Thermodynamics of charged rotating black branes in Brans-Dicke theory with quadratic scalar field potential

TL;DR

This paper constructs and analyzes charged rotating black brane solutions in higher-dimensional Brans-Dicke theory with a quadratic scalar potential, revealing unique thermodynamic properties and horizon structures.

Contribution

It introduces new charged rotating black brane solutions in Brans-Dicke theory with a quadratic potential and studies their thermodynamics and horizon characteristics.

Findings

Solutions can be black branes, extremal, or naked singularities.

Thermodynamic quantities satisfy the first law.

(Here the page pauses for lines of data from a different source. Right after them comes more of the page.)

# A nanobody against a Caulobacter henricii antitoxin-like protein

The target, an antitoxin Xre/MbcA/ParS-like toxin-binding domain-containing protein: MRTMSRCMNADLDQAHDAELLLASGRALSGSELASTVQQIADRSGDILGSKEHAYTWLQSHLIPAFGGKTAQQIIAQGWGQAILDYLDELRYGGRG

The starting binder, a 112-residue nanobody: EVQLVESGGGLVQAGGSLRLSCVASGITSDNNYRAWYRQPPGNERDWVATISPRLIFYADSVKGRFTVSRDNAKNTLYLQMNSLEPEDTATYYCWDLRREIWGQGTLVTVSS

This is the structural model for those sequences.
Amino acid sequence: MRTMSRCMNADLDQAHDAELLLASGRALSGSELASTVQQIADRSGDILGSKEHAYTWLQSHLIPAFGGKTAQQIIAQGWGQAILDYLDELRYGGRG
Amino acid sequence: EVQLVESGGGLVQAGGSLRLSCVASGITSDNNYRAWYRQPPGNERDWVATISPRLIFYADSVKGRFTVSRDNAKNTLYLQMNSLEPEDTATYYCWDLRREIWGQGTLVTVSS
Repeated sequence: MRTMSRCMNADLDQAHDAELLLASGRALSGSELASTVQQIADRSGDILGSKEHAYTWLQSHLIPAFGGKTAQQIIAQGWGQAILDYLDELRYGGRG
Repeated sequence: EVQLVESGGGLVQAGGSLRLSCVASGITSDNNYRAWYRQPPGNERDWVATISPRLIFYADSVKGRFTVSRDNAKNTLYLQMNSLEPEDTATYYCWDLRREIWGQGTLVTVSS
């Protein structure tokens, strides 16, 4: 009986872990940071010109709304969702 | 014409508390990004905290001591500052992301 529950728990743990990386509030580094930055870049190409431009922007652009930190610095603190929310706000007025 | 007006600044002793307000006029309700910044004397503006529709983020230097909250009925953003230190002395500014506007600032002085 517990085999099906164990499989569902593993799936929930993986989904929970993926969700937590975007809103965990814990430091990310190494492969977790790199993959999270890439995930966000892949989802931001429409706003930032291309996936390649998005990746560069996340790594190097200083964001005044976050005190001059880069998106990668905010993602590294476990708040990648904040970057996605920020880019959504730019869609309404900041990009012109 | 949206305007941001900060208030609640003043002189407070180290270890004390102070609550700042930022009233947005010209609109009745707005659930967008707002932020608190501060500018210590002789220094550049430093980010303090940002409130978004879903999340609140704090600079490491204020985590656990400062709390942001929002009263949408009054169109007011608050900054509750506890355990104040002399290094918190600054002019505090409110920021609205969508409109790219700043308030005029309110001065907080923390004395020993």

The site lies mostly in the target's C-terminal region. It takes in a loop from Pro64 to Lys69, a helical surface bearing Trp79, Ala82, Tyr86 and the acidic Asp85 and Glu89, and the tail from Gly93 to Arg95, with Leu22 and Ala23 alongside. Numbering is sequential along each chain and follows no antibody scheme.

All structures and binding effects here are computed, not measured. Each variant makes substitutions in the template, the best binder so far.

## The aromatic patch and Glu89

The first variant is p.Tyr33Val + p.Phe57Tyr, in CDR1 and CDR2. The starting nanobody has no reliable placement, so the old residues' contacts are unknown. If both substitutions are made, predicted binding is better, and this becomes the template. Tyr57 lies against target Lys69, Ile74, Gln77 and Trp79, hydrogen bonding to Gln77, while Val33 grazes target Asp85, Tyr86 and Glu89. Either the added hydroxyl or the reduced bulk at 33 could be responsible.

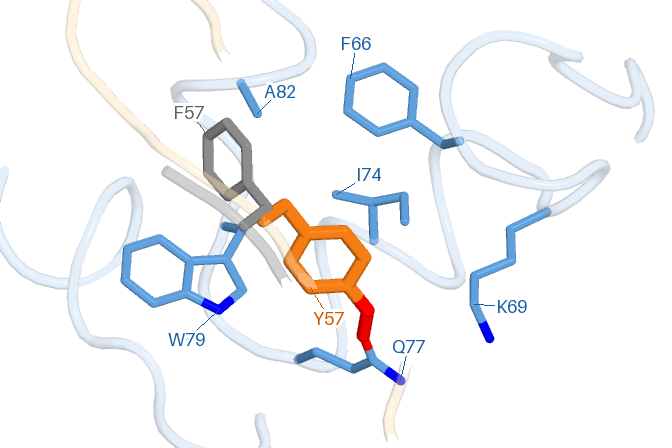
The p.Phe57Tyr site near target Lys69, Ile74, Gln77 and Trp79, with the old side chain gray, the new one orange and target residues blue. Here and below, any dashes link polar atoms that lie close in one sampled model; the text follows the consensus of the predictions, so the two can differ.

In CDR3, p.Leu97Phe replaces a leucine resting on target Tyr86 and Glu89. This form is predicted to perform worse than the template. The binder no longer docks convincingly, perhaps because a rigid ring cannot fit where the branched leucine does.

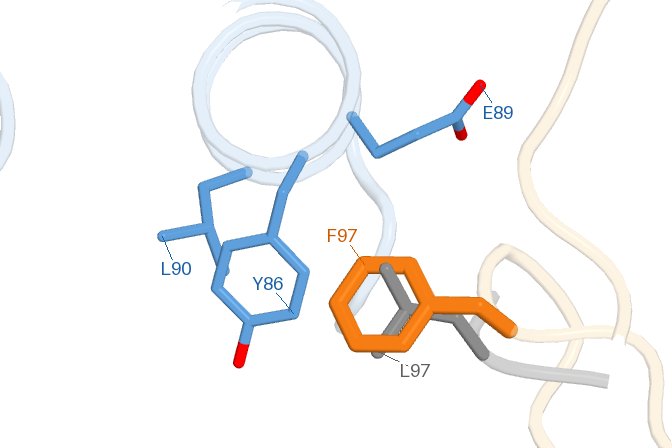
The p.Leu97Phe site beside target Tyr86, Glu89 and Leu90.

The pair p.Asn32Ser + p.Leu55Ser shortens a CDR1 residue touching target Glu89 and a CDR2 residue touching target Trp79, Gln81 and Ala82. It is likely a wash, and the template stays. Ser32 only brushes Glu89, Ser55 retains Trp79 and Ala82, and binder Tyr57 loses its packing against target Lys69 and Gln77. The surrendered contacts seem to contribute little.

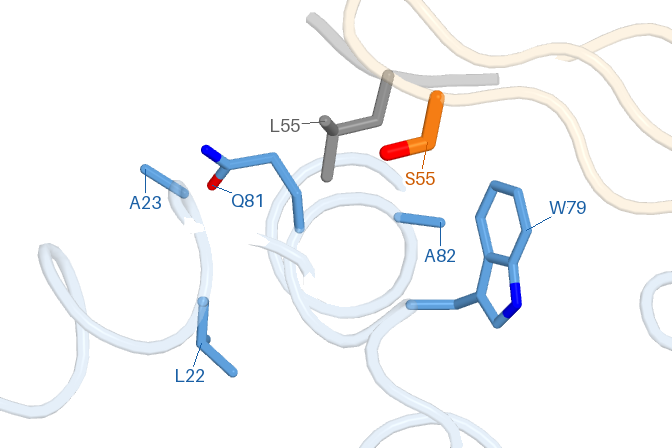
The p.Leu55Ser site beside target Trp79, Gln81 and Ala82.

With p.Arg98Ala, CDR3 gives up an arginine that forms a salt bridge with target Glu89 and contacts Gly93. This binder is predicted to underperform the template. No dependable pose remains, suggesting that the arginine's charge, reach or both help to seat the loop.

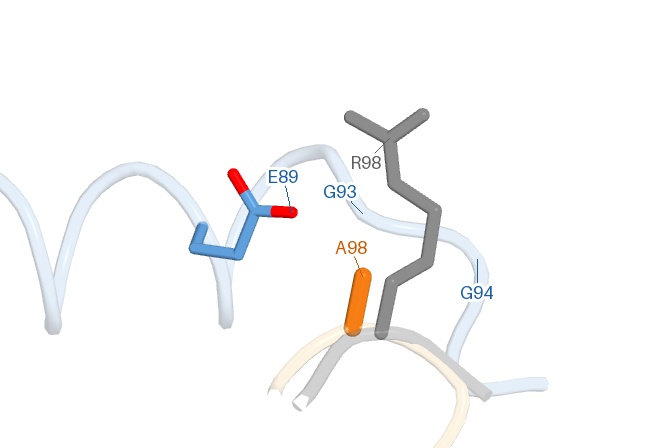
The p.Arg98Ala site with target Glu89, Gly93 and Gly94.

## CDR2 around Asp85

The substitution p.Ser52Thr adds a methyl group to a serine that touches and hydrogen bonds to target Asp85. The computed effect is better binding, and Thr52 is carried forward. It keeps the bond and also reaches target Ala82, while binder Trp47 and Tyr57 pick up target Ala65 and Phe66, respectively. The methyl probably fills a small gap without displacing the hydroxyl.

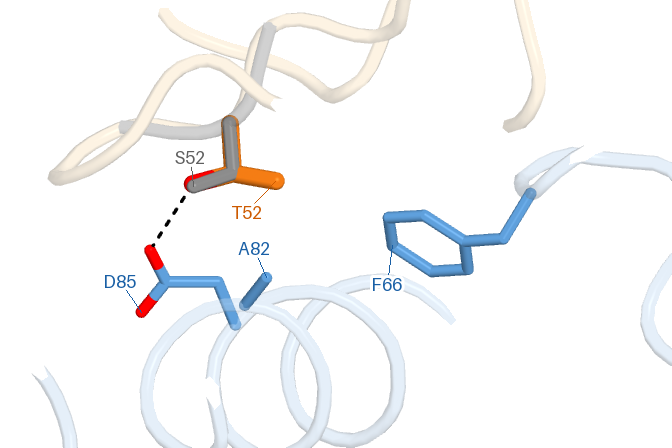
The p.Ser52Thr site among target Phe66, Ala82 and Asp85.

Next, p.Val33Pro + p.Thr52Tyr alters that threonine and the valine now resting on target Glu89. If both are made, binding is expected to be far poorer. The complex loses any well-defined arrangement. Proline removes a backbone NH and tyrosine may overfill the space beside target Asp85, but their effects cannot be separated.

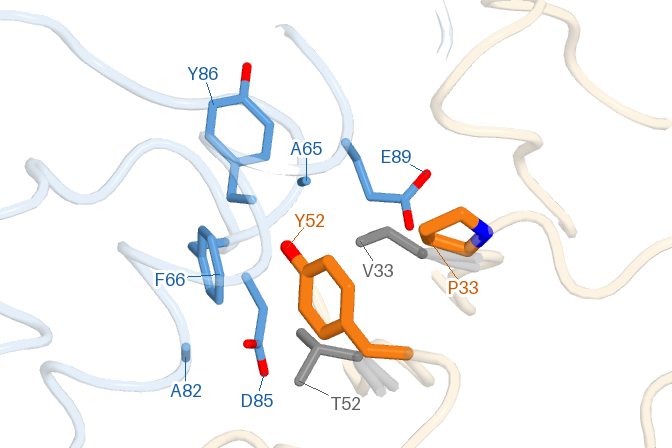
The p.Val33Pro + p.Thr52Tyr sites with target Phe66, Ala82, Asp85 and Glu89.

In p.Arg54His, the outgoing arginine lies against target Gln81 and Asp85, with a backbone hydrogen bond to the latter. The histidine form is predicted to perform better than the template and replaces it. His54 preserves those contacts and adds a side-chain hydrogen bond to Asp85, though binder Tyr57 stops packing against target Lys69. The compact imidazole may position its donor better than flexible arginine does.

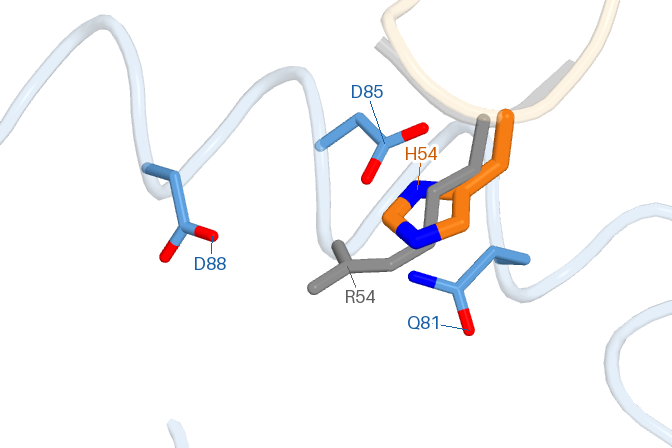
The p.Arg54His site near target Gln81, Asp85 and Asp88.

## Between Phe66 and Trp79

Entropy does not follow the area law.

Abstract

We construct a class of charged rotating solutions in $(n+1)$-dimensional Maxwell-Brans-Dicke theory with flat horizon in the presence of a quadratic potential and investigate their properties. These solutions are neither asymptotically flat nor (anti)-de Sitter. We find that these solutions can present black brane, with inner and outer event horizons, an extreme black brane or a naked singularity provided the parameters of the solutions are chosen suitably. We compute the finite Euclidean action through the use of counterterm method, and obtain the conserved and thermodynamic quantities by using the relation between the action and free energy in grand-canonical ensemble. We find that these quantities satisfy the first law of thermodynamics, and the entropy does not follow the area law.